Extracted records
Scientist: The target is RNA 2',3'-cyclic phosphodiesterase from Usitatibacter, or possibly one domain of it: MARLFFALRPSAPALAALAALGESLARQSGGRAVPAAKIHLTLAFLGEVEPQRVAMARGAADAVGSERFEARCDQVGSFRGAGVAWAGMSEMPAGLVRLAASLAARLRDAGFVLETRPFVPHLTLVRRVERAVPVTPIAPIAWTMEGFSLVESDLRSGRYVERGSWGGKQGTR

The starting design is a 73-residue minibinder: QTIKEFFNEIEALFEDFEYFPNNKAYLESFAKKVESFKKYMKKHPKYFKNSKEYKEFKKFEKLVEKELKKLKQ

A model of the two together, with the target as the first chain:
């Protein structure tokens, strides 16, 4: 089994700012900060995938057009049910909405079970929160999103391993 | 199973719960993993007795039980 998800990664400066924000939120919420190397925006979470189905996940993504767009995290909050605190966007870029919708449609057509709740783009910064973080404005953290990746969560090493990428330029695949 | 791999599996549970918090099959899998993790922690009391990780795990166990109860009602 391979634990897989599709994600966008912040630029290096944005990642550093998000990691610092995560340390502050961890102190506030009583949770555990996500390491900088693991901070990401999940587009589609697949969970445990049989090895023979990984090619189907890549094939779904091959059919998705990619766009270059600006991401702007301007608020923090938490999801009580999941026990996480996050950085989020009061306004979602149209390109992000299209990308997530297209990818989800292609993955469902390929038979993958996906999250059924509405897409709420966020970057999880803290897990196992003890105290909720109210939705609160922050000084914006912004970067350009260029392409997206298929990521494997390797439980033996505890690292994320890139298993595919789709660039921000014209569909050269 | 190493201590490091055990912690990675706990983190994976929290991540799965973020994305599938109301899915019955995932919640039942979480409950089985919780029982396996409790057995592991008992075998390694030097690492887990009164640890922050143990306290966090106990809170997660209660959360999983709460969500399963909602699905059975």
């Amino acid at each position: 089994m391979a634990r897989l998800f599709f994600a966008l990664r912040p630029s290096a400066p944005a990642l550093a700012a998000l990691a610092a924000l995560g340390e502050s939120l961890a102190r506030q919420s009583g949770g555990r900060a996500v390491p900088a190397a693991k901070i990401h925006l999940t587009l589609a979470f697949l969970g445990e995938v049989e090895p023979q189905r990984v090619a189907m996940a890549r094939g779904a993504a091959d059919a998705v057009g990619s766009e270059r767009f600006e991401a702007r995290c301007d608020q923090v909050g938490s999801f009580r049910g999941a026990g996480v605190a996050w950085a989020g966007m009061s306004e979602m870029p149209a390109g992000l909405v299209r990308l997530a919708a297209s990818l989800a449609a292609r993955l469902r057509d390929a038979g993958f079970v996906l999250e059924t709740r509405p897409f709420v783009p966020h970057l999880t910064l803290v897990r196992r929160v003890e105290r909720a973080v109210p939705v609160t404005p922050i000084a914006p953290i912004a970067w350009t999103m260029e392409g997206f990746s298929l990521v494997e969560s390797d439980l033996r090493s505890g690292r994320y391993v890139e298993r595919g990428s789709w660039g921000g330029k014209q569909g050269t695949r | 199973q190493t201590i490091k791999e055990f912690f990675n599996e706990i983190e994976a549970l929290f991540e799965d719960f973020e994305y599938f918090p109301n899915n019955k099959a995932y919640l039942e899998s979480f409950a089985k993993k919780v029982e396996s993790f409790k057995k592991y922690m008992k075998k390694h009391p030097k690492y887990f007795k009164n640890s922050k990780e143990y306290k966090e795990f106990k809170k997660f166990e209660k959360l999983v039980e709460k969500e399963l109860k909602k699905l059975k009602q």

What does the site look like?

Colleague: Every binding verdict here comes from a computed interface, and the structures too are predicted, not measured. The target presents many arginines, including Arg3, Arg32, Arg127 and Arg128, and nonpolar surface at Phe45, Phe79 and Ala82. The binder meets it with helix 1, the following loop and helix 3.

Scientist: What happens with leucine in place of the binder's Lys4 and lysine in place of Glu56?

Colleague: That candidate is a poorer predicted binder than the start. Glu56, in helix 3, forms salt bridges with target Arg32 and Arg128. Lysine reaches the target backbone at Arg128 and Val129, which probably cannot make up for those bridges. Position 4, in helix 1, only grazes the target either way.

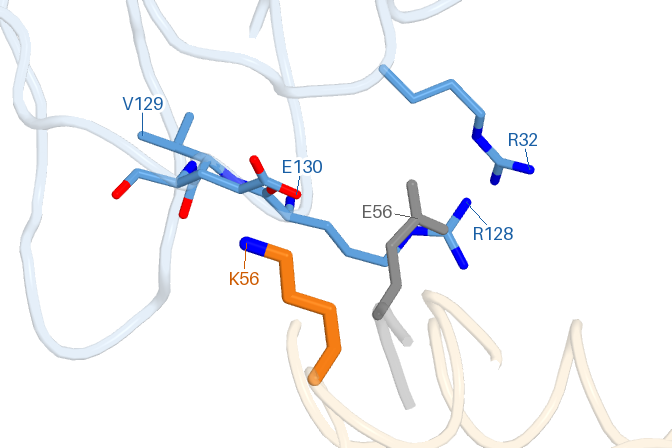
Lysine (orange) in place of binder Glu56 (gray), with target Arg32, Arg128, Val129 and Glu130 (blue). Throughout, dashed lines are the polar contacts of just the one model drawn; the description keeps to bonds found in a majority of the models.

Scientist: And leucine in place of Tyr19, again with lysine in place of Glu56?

[Task to carry out]
Every line above from the line with "The starting design" to the line with "structure tokens, strides" is wanted, ends included; write them out exactly and add no other line.

[Answer area]
The starting design is a 73-residue minibinder: QTIKEFFNEIEALFEDFEYFPNNKAYLESFAKKVESFKKYMKKHPKYFKNSKEYKEFKKFEKLVEKELKKLKQ

A model of the two together, with the target as the first chain:
């Protein structure tokens, strides 16, 4: 089994700012900060995938057009049910909405079970929160999103391993 | 199973719960993993007795039980 998800990664400066924000939120919420190397925006979470189905996940993504767009995290909050605190966007870029919708449609057509709740783009910064973080404005953290990746969560090493990428330029695949 | 791999599996549970918090099959899998993790922690009391990780795990166990109860009602 391979634990897989599709994600966008912040630029290096944005990642550093998000990691610092995560340390502050961890102190506030009583949770555990996500390491900088693991901070990401999940587009589609697949969970445990049989090895023979990984090619189907890549094939779904091959059919998705990619766009270059600006991401702007301007608020923090938490999801009580999941026990996480996050950085989020009061306004979602149209390109992000299209990308997530297209990818989800292609993955469902390929038979993958996906999250059924509405897409709420966020970057999880803290897990196992003890105290909720109210939705609160922050000084914006912004970067350009260029392409997206298929990521494997390797439980033996505890690292994320890139298993595919789709660039921000014209569909050269 | 190493201590490091055990912690990675706990983190994976929290991540799965973020994305599938109301899915019955995932919640039942979480409950089985919780029982396996409790057995592991008992075998390694030097690492887990009164640890922050143990306290966090106990809170997660209660959360999983709460969500399963909602699905059975």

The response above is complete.